No matter, John Bolton did nothing wrong, that is, nothing illegal.   Mitch and Lindsey are cool too, the same way.   These are honorable men we are talking about.  And we all know what they say about honorable men.

 

 

[1]  A paroxysm of Trump Derangement Syndrome:

The last few weeks have featured contradictory, largely incoherent “arguments” about why Abuse of Power is no vice– the Founding Fathers liked it just fine, they liked it so well that they never specifically made it an impeachable offense, by deliberate design.   If they had meant to ban it, obviously, they’d have used those exact words “Abuse of Power” and only those words, clearly, because that’s how they rolled (see, e.g.. the clear and unambiguous language of the Second Amendment — “A well regulated Militia, being necessary to the security of a free State, the right of the people to keep and bear Arms, shall not be infringed.” ).   As for an unprecedented claim of  absolute presidential immunity and unlimited powers to  obstruct all testimony and evidence that could tend to incriminate him as corrupt, including in any of the several ongoing legal actions into Trump’s secret, shady financial entanglements droning on, even as the impeached president actively and openly colluded with his 53-47 Senate majority to further obstruct justice and grrrrr… grrr… grrrr!  At least we had blessed silence from fucking Bagpiper Bill Barr during that time… along with the wall of silence from Mike Pompeo, Mick Mulvaney, Mike Pence, Rudy, etc.

 

[2]  Wikipedia:

In 1998, President Bill Clinton became the first president since Nixon to assert executive privilege and lose in court, when a federal judge ruled that Clinton aides could be called to testify in the Lewinsky scandal.[15]
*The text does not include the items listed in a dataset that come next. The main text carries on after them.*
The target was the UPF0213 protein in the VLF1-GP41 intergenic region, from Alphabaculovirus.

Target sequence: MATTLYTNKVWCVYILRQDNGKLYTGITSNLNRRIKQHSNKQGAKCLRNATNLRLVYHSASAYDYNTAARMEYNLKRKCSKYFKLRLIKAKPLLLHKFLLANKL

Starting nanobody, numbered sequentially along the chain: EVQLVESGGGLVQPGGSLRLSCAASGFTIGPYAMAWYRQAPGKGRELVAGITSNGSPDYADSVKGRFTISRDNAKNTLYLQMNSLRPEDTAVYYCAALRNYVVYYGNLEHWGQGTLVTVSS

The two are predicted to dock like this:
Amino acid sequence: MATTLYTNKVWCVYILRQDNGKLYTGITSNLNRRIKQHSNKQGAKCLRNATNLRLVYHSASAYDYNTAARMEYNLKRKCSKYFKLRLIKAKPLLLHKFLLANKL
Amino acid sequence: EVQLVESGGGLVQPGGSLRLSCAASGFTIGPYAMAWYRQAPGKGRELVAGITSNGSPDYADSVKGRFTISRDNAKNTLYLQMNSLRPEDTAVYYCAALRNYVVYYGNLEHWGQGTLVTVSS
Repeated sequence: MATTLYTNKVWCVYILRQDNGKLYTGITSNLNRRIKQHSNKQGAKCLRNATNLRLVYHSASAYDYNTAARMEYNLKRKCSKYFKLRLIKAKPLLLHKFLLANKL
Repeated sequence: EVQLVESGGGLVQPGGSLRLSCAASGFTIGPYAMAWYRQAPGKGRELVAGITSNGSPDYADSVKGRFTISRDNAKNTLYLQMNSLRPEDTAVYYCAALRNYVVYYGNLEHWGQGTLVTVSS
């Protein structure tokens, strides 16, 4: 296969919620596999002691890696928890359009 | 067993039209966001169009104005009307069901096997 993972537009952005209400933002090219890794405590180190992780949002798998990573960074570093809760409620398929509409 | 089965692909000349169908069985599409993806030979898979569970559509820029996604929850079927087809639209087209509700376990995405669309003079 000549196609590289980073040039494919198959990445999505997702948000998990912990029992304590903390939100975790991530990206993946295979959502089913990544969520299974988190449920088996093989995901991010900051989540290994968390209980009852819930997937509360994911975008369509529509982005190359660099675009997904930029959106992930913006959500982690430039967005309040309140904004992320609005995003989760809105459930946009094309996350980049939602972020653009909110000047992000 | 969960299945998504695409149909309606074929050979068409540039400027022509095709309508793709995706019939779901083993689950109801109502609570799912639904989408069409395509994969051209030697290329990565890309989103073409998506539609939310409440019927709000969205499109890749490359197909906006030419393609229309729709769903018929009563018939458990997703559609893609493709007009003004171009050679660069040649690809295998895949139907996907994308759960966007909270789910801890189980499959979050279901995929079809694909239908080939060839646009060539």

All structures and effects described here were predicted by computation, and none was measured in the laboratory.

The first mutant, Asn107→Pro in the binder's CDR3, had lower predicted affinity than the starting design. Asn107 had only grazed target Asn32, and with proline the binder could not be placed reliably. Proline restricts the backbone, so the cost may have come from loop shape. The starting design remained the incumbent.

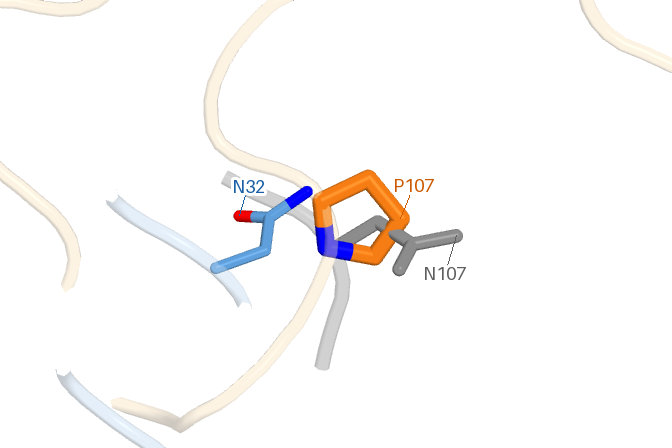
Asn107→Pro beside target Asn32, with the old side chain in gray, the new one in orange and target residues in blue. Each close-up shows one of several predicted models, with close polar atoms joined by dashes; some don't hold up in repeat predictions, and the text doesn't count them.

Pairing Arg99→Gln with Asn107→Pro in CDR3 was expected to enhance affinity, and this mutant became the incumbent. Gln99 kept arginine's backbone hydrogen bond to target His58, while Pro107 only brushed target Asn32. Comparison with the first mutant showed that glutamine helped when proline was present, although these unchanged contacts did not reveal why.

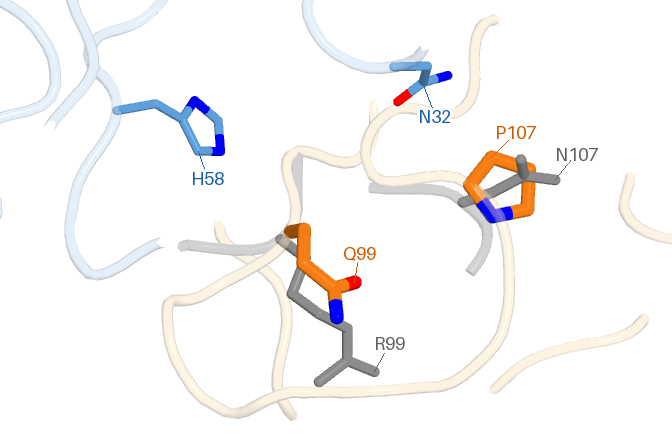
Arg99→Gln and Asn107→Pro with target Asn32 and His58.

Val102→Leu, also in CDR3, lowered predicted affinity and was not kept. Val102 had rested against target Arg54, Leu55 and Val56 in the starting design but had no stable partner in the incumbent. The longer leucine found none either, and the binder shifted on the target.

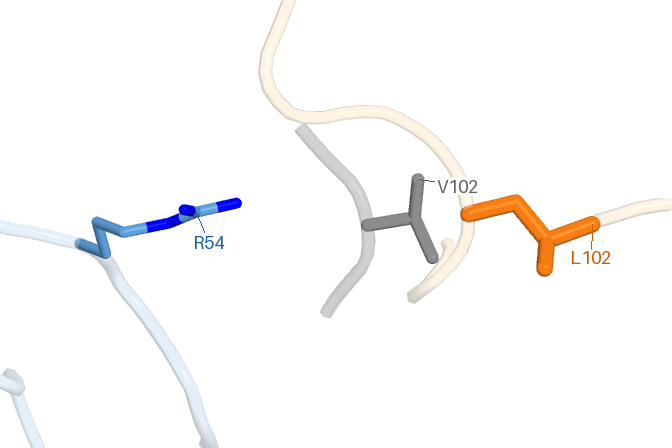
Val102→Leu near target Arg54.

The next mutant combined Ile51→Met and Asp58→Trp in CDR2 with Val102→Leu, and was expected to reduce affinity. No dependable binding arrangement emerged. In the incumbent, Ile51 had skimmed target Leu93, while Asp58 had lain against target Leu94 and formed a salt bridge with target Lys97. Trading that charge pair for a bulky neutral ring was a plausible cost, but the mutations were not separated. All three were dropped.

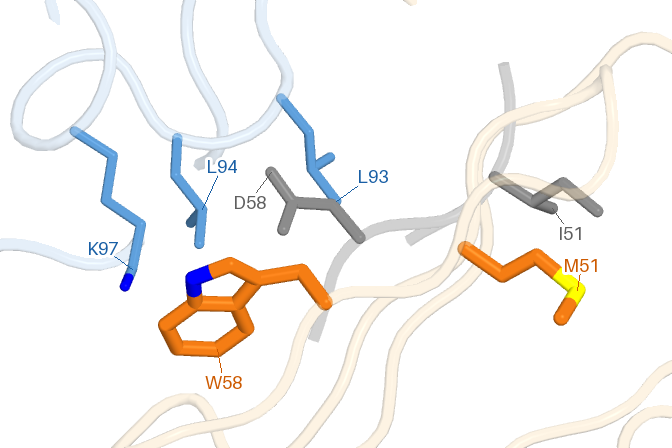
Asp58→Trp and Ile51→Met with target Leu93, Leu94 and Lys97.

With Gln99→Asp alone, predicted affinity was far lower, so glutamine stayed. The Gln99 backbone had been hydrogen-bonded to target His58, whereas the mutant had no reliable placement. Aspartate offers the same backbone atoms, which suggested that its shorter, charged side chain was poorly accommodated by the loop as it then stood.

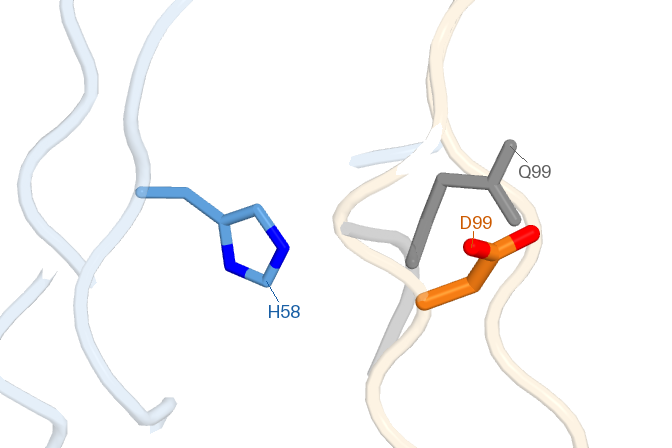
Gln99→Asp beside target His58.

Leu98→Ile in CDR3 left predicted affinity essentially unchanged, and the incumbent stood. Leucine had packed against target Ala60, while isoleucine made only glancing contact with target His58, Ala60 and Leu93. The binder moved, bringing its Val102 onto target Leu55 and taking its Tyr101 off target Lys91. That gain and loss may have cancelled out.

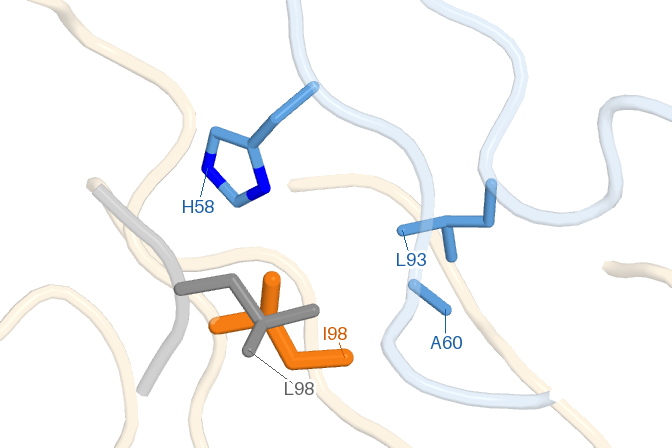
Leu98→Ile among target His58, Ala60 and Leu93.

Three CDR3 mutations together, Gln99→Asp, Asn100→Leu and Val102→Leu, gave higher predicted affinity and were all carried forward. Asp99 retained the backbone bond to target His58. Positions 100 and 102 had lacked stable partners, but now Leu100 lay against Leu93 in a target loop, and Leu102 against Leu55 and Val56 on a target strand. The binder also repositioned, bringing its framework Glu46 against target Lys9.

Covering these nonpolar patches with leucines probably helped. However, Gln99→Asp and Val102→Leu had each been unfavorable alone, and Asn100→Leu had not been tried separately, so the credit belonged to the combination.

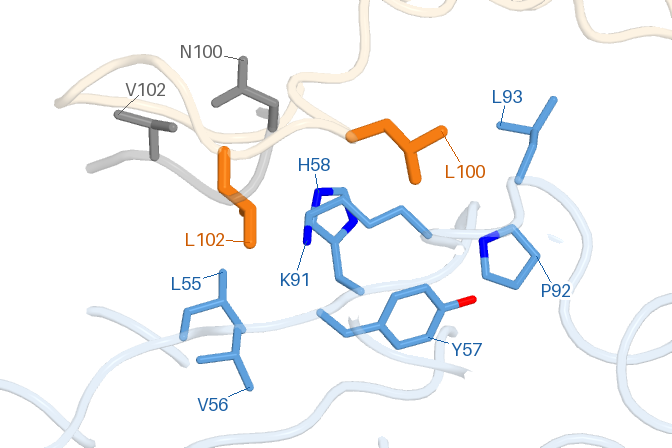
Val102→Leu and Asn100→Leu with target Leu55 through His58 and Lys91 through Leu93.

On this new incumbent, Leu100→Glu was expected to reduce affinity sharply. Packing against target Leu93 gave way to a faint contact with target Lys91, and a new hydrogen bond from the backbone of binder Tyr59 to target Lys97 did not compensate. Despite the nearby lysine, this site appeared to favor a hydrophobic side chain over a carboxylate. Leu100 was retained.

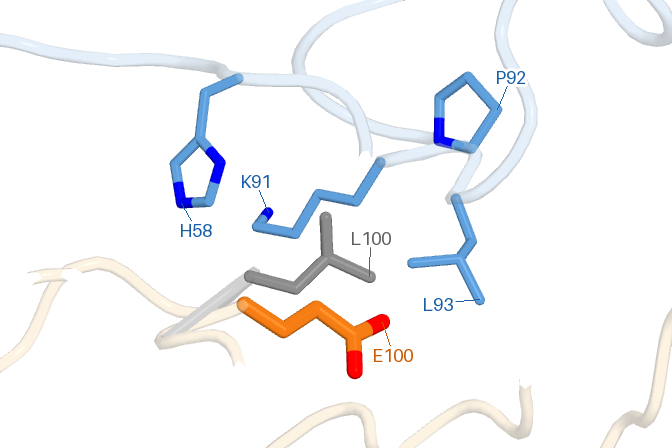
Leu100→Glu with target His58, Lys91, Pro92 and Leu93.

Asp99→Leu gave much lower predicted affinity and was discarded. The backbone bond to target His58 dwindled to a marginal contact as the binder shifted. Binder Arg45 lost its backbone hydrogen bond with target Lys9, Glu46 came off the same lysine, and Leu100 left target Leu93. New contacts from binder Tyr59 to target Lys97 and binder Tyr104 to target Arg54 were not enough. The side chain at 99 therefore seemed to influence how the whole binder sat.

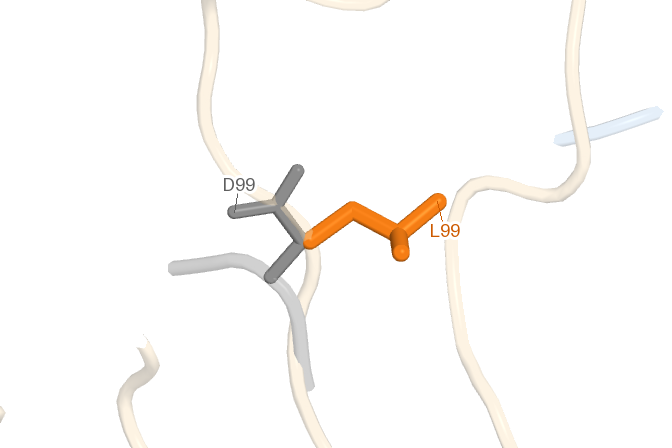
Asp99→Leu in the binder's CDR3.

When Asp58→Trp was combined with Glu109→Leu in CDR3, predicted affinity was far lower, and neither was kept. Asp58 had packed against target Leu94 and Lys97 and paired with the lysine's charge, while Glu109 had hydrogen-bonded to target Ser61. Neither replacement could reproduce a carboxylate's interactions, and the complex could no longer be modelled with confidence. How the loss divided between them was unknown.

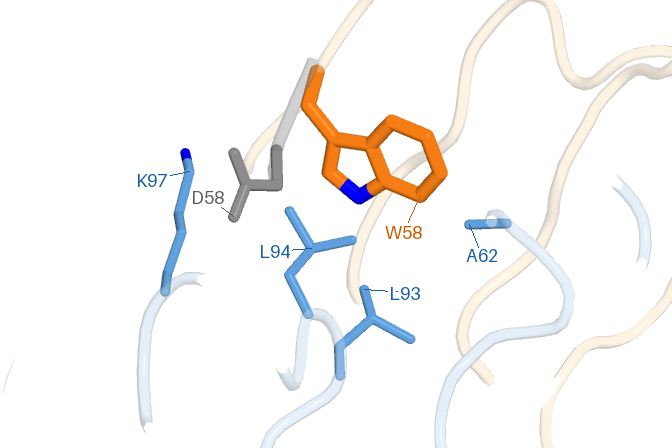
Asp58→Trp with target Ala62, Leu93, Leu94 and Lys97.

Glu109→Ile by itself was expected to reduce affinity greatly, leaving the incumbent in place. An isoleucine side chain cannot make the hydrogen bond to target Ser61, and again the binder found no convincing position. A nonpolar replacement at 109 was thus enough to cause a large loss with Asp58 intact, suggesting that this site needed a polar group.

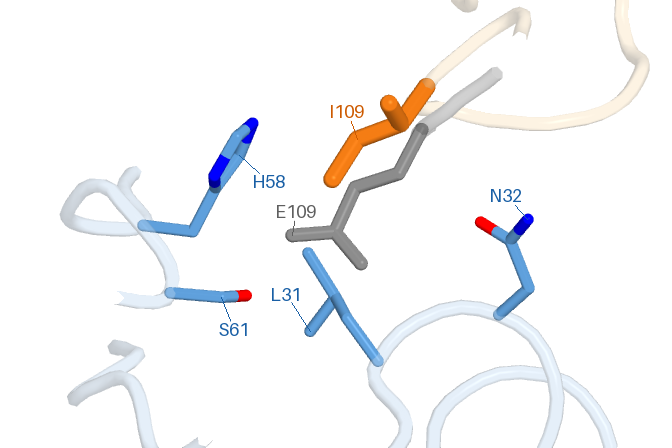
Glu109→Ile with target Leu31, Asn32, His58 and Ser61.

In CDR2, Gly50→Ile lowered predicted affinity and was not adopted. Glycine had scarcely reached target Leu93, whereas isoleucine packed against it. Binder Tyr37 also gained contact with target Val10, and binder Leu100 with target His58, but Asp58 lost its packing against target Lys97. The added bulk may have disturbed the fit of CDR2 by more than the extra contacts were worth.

Later, Clinton exercised a form of negotiated executive privilege when he agreed to testify before the grand jury called by Independent Counsel Kenneth Starr only after negotiating the terms under which he would appear. Declaring that “absolutely no one is above the law”, Starr said such a privilege “must give way” and evidence “must be turned over” to prosecutors if it is relevant to an investigation.

Note: Ken Starr, as Trump’s lawyer, confidently asserted exactly the opposite.